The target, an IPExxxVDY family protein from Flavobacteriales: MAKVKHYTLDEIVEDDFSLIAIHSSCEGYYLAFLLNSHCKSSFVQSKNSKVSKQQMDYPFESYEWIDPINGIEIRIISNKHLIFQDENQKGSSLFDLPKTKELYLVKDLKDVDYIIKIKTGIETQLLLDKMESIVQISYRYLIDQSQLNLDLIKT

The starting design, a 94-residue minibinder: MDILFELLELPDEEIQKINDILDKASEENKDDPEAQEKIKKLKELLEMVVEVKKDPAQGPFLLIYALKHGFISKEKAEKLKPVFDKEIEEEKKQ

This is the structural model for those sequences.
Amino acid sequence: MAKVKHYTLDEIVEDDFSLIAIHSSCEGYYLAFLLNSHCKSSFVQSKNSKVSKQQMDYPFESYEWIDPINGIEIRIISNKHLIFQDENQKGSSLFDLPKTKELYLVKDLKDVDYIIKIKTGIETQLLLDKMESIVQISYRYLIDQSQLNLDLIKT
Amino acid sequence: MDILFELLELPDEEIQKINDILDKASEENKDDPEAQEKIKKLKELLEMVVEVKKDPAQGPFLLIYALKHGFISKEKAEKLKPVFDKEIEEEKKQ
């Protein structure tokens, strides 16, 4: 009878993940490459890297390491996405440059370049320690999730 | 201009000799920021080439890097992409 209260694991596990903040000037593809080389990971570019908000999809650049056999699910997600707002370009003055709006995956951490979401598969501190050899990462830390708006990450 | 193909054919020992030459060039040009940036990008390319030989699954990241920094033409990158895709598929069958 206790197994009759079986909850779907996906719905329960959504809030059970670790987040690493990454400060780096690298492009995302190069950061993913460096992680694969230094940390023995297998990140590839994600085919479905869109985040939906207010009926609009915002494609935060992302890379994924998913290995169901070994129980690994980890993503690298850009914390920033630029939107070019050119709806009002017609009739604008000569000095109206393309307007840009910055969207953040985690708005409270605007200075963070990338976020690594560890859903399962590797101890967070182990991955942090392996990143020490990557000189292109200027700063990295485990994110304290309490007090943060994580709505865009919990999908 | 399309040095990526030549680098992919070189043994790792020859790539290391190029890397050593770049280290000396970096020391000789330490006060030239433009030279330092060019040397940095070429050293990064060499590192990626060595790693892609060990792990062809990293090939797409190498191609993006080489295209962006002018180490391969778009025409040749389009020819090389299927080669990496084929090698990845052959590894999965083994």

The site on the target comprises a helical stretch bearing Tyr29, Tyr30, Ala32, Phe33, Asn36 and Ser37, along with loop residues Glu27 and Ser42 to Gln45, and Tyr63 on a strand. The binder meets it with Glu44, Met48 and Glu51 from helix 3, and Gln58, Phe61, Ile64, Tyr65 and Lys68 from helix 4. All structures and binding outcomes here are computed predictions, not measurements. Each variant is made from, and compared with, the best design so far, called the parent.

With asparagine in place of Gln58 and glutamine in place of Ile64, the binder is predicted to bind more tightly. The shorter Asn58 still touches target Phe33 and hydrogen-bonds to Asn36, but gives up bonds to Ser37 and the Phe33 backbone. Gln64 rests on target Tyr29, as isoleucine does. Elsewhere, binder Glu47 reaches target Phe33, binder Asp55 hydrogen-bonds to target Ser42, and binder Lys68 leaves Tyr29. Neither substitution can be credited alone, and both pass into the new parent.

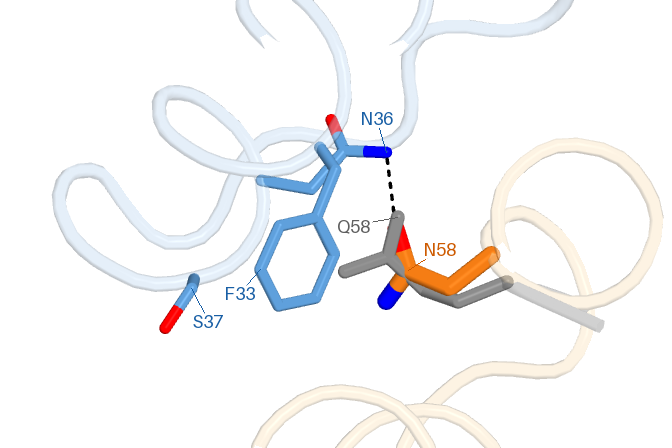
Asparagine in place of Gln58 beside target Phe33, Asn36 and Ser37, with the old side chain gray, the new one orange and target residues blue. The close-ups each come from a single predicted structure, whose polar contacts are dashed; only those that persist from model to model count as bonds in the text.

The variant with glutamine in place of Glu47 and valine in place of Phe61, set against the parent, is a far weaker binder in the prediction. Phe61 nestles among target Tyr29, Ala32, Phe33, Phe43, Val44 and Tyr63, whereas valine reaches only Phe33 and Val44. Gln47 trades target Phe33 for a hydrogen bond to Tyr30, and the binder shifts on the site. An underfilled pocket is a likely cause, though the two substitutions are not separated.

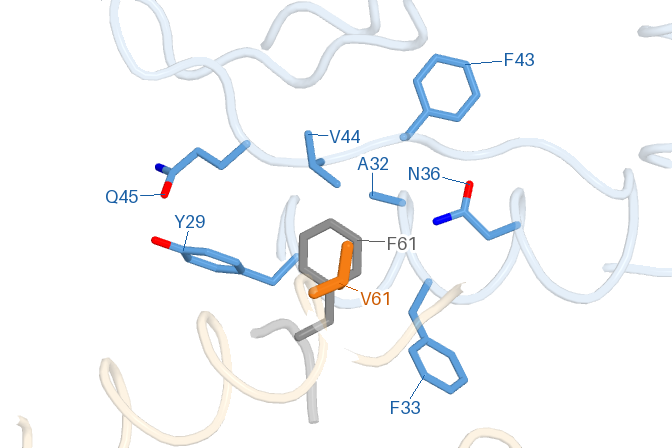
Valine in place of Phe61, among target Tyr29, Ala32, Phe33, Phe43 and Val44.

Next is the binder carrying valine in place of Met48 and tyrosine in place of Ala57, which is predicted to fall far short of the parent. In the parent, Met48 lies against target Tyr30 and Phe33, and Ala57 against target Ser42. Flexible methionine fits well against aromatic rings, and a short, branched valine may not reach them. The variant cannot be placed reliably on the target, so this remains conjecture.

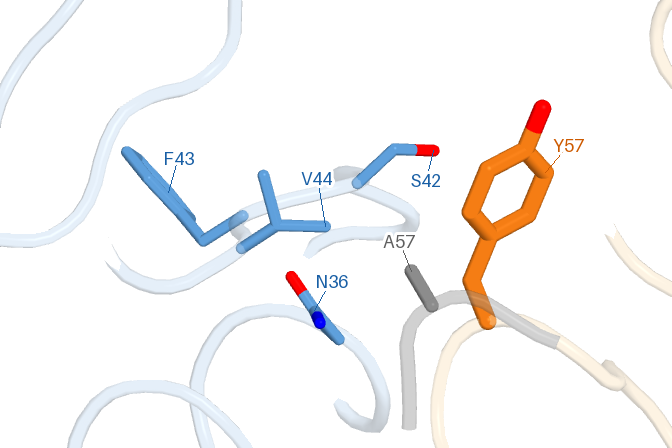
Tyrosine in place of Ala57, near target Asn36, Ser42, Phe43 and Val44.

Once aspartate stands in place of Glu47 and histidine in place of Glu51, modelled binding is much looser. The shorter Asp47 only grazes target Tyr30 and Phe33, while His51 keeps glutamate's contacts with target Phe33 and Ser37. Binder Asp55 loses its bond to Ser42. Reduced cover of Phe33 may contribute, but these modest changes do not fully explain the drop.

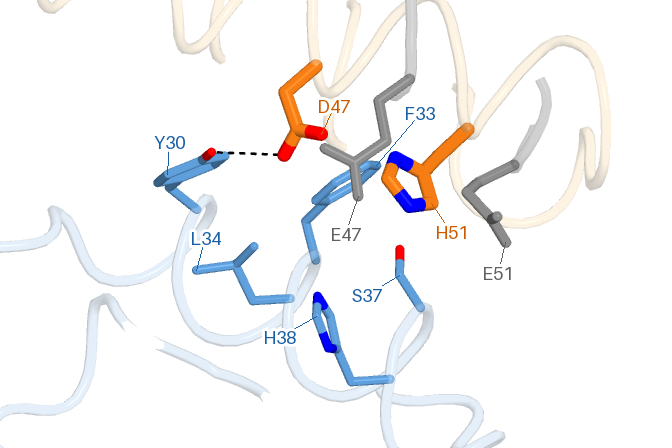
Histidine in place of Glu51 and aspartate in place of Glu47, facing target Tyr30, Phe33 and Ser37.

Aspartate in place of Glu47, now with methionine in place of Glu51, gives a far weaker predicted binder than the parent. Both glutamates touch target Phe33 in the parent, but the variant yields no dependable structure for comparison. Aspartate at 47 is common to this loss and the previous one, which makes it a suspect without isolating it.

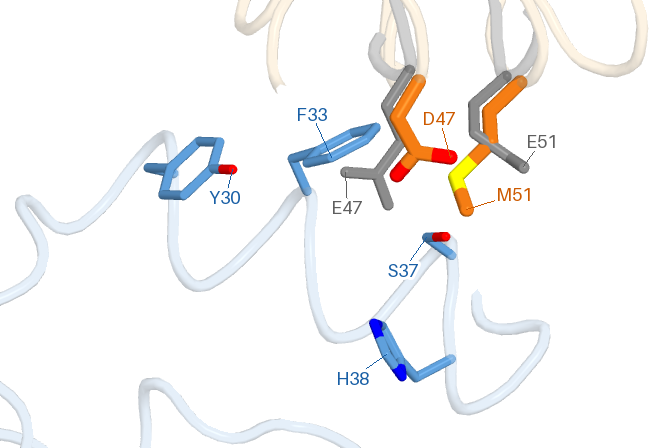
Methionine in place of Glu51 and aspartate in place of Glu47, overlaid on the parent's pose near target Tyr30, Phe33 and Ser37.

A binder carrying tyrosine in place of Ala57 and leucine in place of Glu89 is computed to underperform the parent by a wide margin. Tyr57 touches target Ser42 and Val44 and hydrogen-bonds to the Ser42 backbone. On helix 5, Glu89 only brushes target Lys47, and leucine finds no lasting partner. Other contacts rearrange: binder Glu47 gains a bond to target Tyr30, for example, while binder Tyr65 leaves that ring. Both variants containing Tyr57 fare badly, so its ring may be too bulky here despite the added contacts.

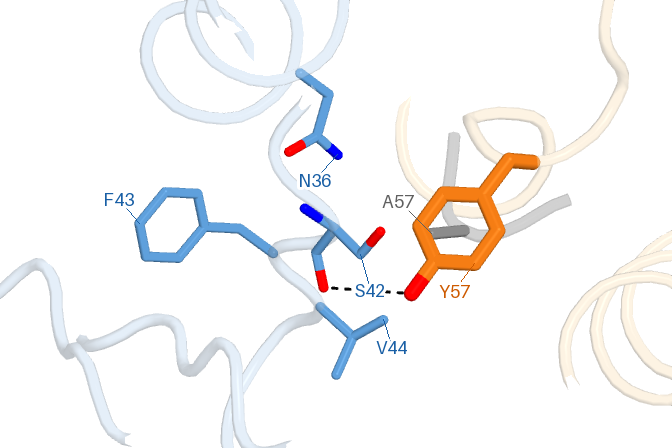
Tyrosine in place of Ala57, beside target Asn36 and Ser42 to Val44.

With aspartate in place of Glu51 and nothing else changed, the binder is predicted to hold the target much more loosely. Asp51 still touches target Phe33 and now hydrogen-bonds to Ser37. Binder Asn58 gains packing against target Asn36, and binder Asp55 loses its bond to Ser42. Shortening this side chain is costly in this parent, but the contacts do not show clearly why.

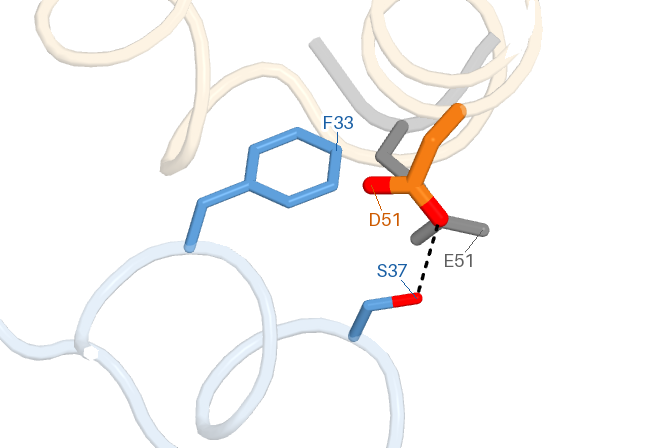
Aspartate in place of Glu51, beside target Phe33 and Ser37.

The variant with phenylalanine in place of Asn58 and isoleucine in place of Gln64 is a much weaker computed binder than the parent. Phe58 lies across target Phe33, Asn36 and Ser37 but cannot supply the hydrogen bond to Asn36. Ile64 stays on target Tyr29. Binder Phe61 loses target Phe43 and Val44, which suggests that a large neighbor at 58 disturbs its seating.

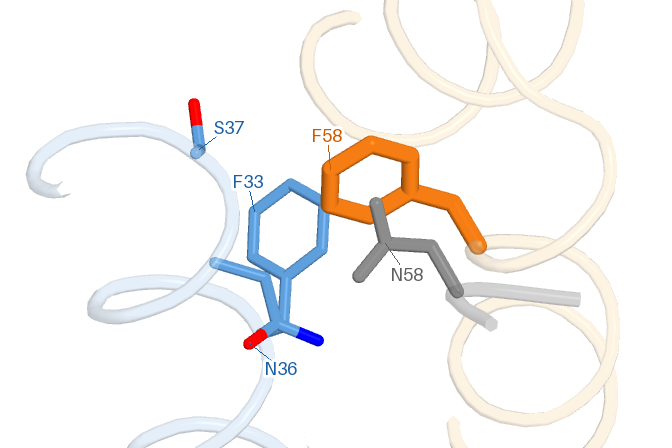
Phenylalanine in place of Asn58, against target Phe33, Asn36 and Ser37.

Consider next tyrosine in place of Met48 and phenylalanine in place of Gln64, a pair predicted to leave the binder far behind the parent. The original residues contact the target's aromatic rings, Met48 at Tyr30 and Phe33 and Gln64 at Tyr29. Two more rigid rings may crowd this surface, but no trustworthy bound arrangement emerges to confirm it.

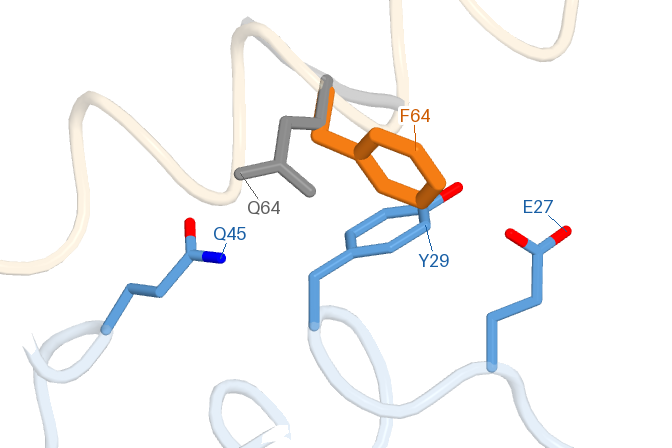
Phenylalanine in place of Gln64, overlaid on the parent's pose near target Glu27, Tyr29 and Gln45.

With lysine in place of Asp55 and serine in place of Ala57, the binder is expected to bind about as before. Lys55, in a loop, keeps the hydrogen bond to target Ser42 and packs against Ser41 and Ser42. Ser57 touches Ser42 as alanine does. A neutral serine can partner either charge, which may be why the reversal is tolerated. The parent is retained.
☆ ☆ ☆
* [Exercise description]: From the top of the material above, print every line exactly, ending with the line that holds "The starting design, a".

* [The completed task]:
The target, an IPExxxVDY family protein from Flavobacteriales: MAKVKHYTLDEIVEDDFSLIAIHSSCEGYYLAFLLNSHCKSSFVQSKNSKVSKQQMDYPFESYEWIDPINGIEIRIISNKHLIFQDENQKGSSLFDLPKTKELYLVKDLKDVDYIIKIKTGIETQLLLDKMESIVQISYRYLIDQSQLNLDLIKT

The starting design, a 94-residue minibinder: MDILFELLELPDEEIQKINDILDKASEENKDDPEAQEKIKKLKELLEMVVEVKKDPAQGPFLLIYALKHGFISKEKAEKLKPVFDKEIEEEKKQ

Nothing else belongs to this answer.